My main interest in visiting the Museum was to see a third machine, an advanced apparatus that combined a teletype machine with a tape gadget to encode and decode messages and to send and receive them. I was introduced to it not long after my arrival for duty in the "crypto" section of the Presque Isle Air Base in northern Maine. The instructor on its use was a soldier from Boston, a technical sergeant, whose demeanor and accent exuded a superiority greater than his rank as an enlisted man. This guy took an instant dislike of me. I am not a hundred percent sure why, but I remember jibes with a religious point that seemed aimed directly at me. Once, out of the blue, he remarked that the large Catholic families in Boston were part of the Catholic Church's strategy to gain control of Boston.
I didn't learn fast enough for him, and he soon decreed that I was incapable of mastering the needed skills. And I didn't make the effort to prove him wrong. None of the other places where I was later posted, all in the North Atlantic area, had such a machine, so it made no difference in my work. But it made a difference to me, since the experience remained etched in my memory over the decades. Personally, I felt confident I could have mastered those skills. But it was the attitude of my teacher that stymied me. Instead of plugging on, I gave up. I think that the reason I did so was that, in the shadow of this tall Boston Brahmin, I really did feel inferior.

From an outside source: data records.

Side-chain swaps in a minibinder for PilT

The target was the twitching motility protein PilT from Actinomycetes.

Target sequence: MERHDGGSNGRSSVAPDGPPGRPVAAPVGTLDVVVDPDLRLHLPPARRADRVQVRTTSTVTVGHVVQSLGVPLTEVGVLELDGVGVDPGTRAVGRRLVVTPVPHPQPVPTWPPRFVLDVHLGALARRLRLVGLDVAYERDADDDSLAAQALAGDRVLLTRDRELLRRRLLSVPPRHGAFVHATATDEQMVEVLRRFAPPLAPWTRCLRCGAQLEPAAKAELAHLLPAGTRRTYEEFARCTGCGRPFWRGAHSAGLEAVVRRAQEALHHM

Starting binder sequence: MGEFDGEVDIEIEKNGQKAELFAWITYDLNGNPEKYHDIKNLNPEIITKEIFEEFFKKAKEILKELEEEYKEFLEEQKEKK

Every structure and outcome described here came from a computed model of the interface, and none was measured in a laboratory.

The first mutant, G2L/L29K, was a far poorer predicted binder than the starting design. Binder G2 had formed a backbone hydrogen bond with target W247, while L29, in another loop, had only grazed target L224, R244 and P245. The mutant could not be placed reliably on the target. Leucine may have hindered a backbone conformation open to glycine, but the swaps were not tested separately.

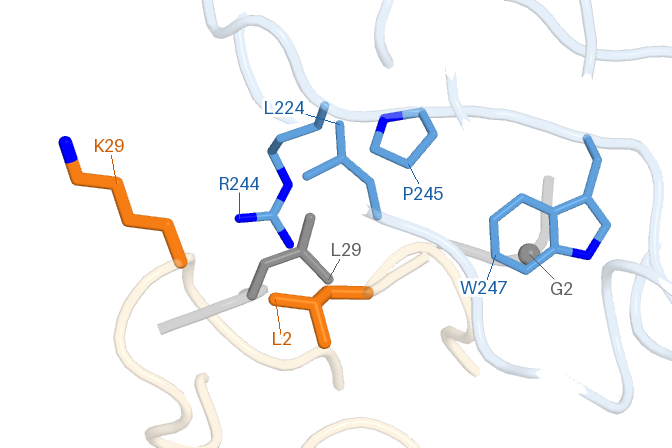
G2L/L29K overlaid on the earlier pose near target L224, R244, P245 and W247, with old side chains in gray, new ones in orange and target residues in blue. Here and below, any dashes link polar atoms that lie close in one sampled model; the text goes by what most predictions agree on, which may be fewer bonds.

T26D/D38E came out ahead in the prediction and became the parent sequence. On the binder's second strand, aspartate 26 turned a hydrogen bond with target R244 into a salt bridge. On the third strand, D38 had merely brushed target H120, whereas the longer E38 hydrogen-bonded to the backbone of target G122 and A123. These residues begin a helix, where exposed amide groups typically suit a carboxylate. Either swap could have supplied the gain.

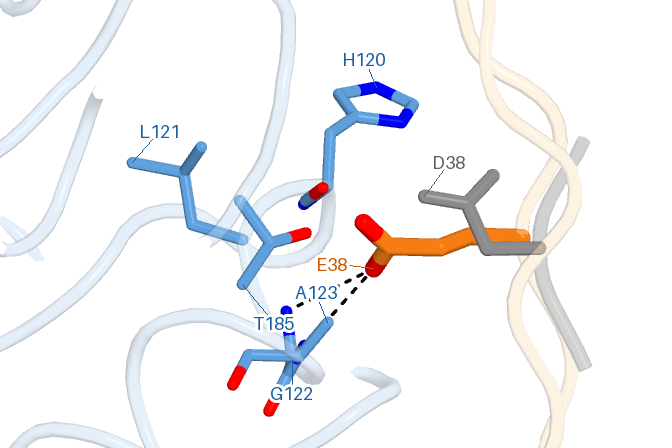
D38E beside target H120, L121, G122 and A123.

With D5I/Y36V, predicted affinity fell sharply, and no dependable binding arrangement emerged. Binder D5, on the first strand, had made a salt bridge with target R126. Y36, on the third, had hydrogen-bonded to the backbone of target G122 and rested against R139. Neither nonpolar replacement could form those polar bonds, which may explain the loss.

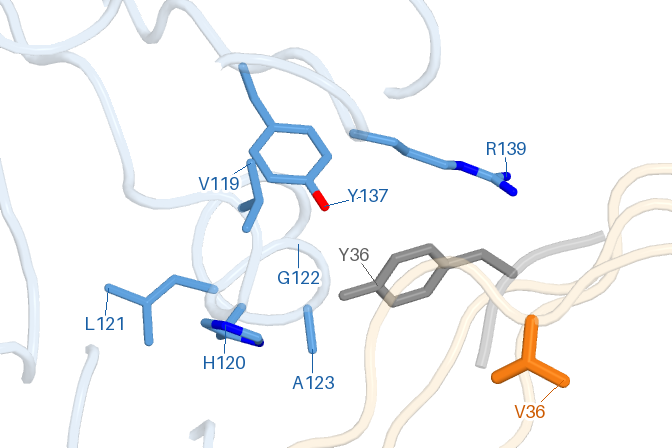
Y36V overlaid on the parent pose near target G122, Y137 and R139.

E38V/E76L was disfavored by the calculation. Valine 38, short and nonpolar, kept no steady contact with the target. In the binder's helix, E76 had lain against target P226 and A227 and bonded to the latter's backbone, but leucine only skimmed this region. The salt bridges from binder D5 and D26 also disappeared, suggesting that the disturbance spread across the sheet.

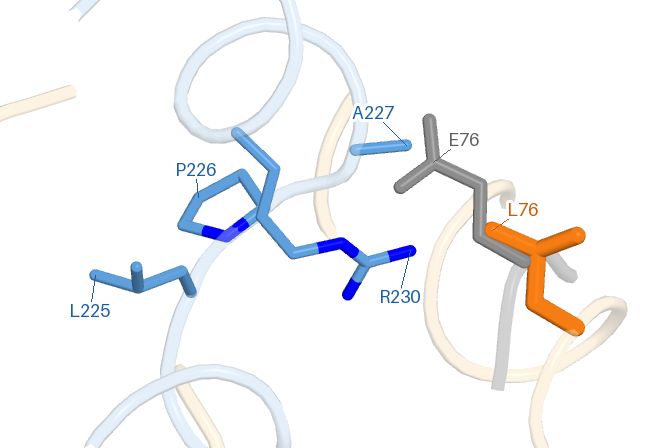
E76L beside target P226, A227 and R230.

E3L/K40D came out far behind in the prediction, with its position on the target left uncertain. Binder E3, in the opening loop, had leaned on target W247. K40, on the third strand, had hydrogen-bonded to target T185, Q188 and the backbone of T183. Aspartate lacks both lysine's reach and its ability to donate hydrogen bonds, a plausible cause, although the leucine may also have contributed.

That experience has helped make me understand how someone's learning, even the desire to learn, can be crushed by the attitudes of teachers, parents, and others. Their negative attitude can easily become your own negative attitude, and that's especially so if you are a child with a dark skin or a foreign accent. All the guys in my Army outfits were as pale-skinned as I, and my German accent, which once provoked taunts from childhood playmates, was long gone. But I knew where I came from -- a working class family living for years in a house without running water -- and unlike most of my code room colleagues, I had no college education. I think this background affected my behavior in the code room at Presque Isle in Maine.
Back to the cryptologic museum in Maryland: it has no teletype encryption machine on display. Too bad. But I've learned much without seeing one again.